• [What you need to do] Each line below must be set down exactly; omit any image you find.

Extracted data entries
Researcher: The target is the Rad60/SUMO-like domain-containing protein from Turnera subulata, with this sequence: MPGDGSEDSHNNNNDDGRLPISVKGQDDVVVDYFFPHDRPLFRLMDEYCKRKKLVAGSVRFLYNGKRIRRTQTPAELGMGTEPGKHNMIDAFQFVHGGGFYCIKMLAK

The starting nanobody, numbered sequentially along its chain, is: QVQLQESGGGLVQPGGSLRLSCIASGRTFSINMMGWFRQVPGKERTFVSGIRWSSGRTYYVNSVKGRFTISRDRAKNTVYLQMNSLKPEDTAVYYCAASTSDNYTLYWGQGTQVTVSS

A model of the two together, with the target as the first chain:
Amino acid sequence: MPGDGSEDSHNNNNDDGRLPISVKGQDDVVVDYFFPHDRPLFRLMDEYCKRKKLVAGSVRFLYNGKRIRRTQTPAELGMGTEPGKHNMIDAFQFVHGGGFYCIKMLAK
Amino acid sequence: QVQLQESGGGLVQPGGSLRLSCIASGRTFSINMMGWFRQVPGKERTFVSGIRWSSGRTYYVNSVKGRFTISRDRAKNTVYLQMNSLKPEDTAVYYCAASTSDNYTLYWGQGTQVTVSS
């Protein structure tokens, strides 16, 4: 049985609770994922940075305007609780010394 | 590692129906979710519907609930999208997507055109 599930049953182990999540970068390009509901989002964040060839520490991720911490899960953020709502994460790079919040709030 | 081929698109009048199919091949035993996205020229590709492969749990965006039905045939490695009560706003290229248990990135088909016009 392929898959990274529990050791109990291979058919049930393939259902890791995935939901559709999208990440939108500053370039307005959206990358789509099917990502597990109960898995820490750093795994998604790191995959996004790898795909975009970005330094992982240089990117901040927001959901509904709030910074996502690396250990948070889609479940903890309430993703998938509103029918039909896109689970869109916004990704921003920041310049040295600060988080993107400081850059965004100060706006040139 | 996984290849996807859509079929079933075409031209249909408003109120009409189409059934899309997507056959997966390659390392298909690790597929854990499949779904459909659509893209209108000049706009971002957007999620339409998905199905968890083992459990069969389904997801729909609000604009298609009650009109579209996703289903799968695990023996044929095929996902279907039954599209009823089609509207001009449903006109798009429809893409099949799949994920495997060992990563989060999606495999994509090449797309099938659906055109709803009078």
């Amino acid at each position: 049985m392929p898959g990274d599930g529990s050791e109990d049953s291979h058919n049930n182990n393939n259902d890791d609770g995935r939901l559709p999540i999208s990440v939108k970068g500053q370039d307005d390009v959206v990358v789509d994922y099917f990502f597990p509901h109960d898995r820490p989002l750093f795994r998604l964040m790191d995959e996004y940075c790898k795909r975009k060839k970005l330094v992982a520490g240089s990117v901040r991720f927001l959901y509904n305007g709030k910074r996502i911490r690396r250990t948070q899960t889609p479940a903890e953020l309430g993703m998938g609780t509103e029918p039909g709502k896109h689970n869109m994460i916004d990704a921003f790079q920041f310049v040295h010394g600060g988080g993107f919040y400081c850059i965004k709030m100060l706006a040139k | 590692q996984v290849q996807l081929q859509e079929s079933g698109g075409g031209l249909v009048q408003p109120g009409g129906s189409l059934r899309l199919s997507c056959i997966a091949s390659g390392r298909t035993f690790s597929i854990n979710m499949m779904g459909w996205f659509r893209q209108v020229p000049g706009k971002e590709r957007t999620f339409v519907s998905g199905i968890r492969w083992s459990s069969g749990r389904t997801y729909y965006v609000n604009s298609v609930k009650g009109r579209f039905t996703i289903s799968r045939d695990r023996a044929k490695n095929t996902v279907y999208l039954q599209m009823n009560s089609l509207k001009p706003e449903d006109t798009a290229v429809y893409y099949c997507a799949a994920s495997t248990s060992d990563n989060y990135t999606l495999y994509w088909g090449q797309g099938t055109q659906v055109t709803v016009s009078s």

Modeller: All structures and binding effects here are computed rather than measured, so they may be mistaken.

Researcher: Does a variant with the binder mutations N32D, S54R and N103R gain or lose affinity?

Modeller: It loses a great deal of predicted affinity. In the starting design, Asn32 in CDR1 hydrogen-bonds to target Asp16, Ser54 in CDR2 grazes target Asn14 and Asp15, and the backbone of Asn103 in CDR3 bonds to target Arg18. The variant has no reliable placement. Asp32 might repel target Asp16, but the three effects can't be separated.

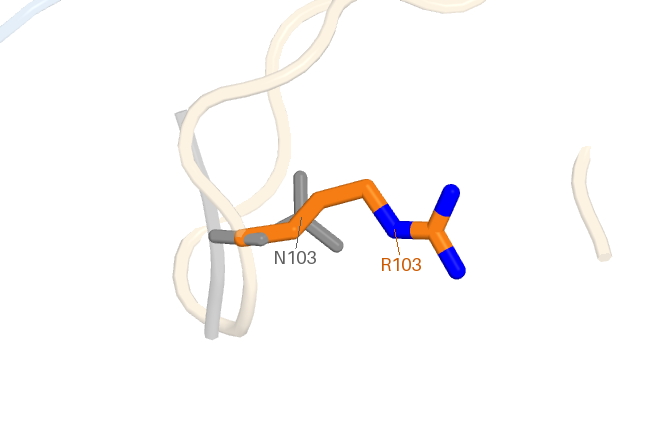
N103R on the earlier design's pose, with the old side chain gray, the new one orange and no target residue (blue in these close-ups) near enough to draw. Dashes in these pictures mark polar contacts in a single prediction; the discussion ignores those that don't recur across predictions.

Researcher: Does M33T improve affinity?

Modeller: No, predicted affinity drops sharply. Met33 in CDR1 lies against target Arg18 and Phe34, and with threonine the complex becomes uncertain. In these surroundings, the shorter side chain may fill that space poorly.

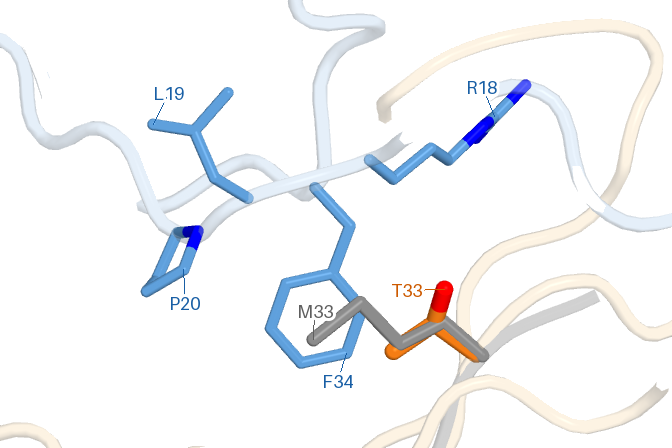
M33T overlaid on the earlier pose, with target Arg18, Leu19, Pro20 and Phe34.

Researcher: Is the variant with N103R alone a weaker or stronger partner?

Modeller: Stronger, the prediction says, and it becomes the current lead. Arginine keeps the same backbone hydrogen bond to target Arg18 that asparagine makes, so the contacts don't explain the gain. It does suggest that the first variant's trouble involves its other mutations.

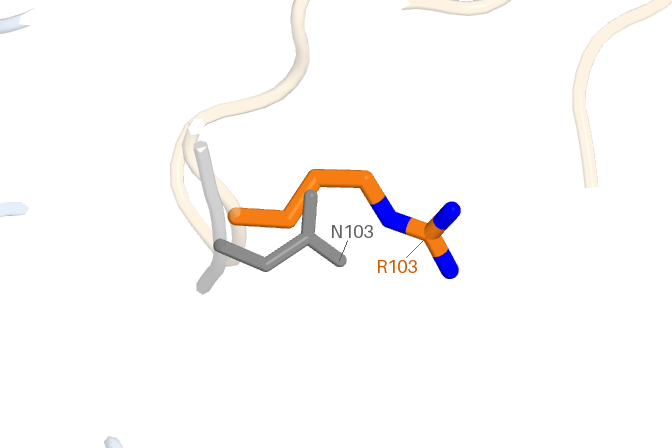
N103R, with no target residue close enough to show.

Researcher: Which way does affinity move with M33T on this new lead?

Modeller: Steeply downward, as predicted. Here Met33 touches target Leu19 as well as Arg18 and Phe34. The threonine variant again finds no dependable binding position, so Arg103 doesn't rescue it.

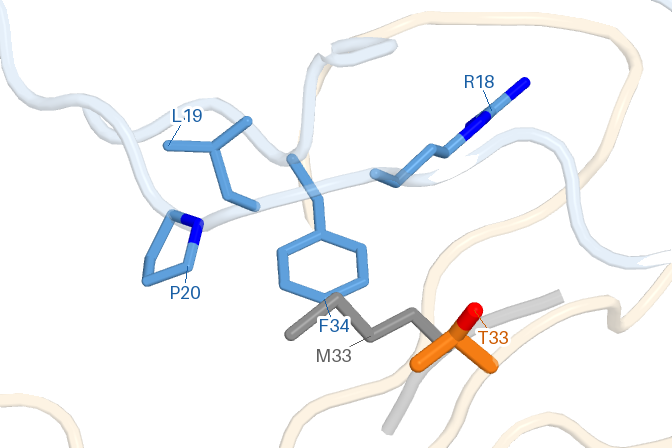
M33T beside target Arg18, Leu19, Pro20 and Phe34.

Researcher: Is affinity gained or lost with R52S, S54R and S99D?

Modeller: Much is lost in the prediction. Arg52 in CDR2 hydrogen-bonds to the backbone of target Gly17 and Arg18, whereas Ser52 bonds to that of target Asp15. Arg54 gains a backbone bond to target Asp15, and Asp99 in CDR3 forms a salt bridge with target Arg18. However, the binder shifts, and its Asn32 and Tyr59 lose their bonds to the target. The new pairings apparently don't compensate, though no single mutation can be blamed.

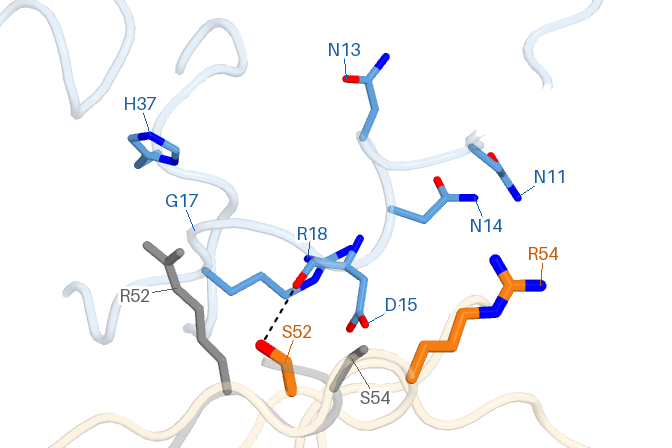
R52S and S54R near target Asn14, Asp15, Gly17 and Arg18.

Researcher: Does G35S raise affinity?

• [Answer to this problem]
Researcher: The target is the Rad60/SUMO-like domain-containing protein from Turnera subulata, with this sequence: MPGDGSEDSHNNNNDDGRLPISVKGQDDVVVDYFFPHDRPLFRLMDEYCKRKKLVAGSVRFLYNGKRIRRTQTPAELGMGTEPGKHNMIDAFQFVHGGGFYCIKMLAK

The starting nanobody, numbered sequentially along its chain, is: QVQLQESGGGLVQPGGSLRLSCIASGRTFSINMMGWFRQVPGKERTFVSGIRWSSGRTYYVNSVKGRFTISRDRAKNTVYLQMNSLKPEDTAVYYCAASTSDNYTLYWGQGTQVTVSS

A model of the two together, with the target as the first chain:
Amino acid sequence: MPGDGSEDSHNNNNDDGRLPISVKGQDDVVVDYFFPHDRPLFRLMDEYCKRKKLVAGSVRFLYNGKRIRRTQTPAELGMGTEPGKHNMIDAFQFVHGGGFYCIKMLAK
Amino acid sequence: QVQLQESGGGLVQPGGSLRLSCIASGRTFSINMMGWFRQVPGKERTFVSGIRWSSGRTYYVNSVKGRFTISRDRAKNTVYLQMNSLKPEDTAVYYCAASTSDNYTLYWGQGTQVTVSS
């Protein structure tokens, strides 16, 4: 049985609770994922940075305007609780010394 | 590692129906979710519907609930999208997507055109 599930049953182990999540970068390009509901989002964040060839520490991720911490899960953020709502994460790079919040709030 | 081929698109009048199919091949035993996205020229590709492969749990965006039905045939490695009560706003290229248990990135088909016009 392929898959990274529990050791109990291979058919049930393939259902890791995935939901559709999208990440939108500053370039307005959206990358789509099917990502597990109960898995820490750093795994998604790191995959996004790898795909975009970005330094992982240089990117901040927001959901509904709030910074996502690396250990948070889609479940903890309430993703998938509103029918039909896109689970869109916004990704921003920041310049040295600060988080993107400081850059965004100060706006040139 | 996984290849996807859509079929079933075409031209249909408003109120009409189409059934899309997507056959997966390659390392298909690790597929854990499949779904459909659509893209209108000049706009971002957007999620339409998905199905968890083992459990069969389904997801729909609000604009298609009650009109579209996703289903799968695990023996044929095929996902279907039954599209009823089609509207001009449903006109798009429809893409099949799949994920495997060992990563989060999606495999994509090449797309099938659906055109709803009078």
């Amino acid at each position: 049985m392929p898959g990274d599930g529990s050791e109990d049953s291979h058919n049930n182990n393939n259902d890791d609770g995935r939901l559709p999540i999208s990440v939108k970068g500053q370039d307005d390009v959206v990358v789509d994922y099917f990502f597990p509901h109960d898995r820490p989002l750093f795994r998604l964040m790191d995959e996004y940075c790898k795909r975009k060839k970005l330094v992982a520490g240089s990117v901040r991720f927001l959901y509904n305007g709030k910074r996502i911490r690396r250990t948070q899960t889609p479940a903890e953020l309430g993703m998938g609780t509103e029918p039909g709502k896109h689970n869109m994460i916004d990704a921003f790079q920041f310049v040295h010394g600060g988080g993107f919040y400081c850059i965004k709030m100060l706006a040139k | 590692q996984v290849q996807l081929q859509e079929s079933g698109g075409g031209l249909v009048q408003p109120g009409g129906s189409l059934r899309l199919s997507c056959i997966a091949s390659g390392r298909t035993f690790s597929i854990n979710m499949m779904g459909w996205f659509r893209q209108v020229p000049g706009k971002e590709r957007t999620f339409v519907s998905g199905i968890r492969w083992s459990s069969g749990r389904t997801y729909y965006v609000n604009s298609v609930k009650g009109r579209f039905t996703i289903s799968r045939d695990r023996a044929k490695n095929t996902v279907y999208l039954q599209m009823n009560s089609l509207k001009p706003e449903d006109t798009a290229v429809y893409y099949c997507a799949a994920s495997t248990s060992d990563n989060y990135t999606l495999y994509w088909g090449q797309g099938t055109q659906v055109t709803v016009s009078s």

Modeller: All structures and binding effects here are computed rather than measured, so they may be mistaken.

Researcher: Does a variant with the binder mutations N32D, S54R and N103R gain or lose affinity?

Modeller: It loses a great deal of predicted affinity. In the starting design, Asn32 in CDR1 hydrogen-bonds to target Asp16, Ser54 in CDR2 grazes target Asn14 and Asp15, and the backbone of Asn103 in CDR3 bonds to target Arg18. The variant has no reliable placement. Asp32 might repel target Asp16, but the three effects can't be separated.

N103R on the earlier design's pose, with the old side chain gray, the new one orange and no target residue (blue in these close-ups) near enough to draw. Dashes in these pictures mark polar contacts in a single prediction; the discussion ignores those that don't recur across predictions.

Researcher: Does M33T improve affinity?

Modeller: No, predicted affinity drops sharply. Met33 in CDR1 lies against target Arg18 and Phe34, and with threonine the complex becomes uncertain. In these surroundings, the shorter side chain may fill that space poorly.

M33T overlaid on the earlier pose, with target Arg18, Leu19, Pro20 and Phe34.

Researcher: Is the variant with N103R alone a weaker or stronger partner?

Modeller: Stronger, the prediction says, and it becomes the current lead. Arginine keeps the same backbone hydrogen bond to target Arg18 that asparagine makes, so the contacts don't explain the gain. It does suggest that the first variant's trouble involves its other mutations.

N103R, with no target residue close enough to show.

Researcher: Which way does affinity move with M33T on this new lead?

Modeller: Steeply downward, as predicted. Here Met33 touches target Leu19 as well as Arg18 and Phe34. The threonine variant again finds no dependable binding position, so Arg103 doesn't rescue it.

M33T beside target Arg18, Leu19, Pro20 and Phe34.

Researcher: Is affinity gained or lost with R52S, S54R and S99D?

Modeller: Much is lost in the prediction. Arg52 in CDR2 hydrogen-bonds to the backbone of target Gly17 and Arg18, whereas Ser52 bonds to that of target Asp15. Arg54 gains a backbone bond to target Asp15, and Asp99 in CDR3 forms a salt bridge with target Arg18. However, the binder shifts, and its Asn32 and Tyr59 lose their bonds to the target. The new pairings apparently don't compensate, though no single mutation can be blamed.

R52S and S54R near target Asn14, Asp15, Gly17 and Arg18.

Researcher: Does G35S raise affinity?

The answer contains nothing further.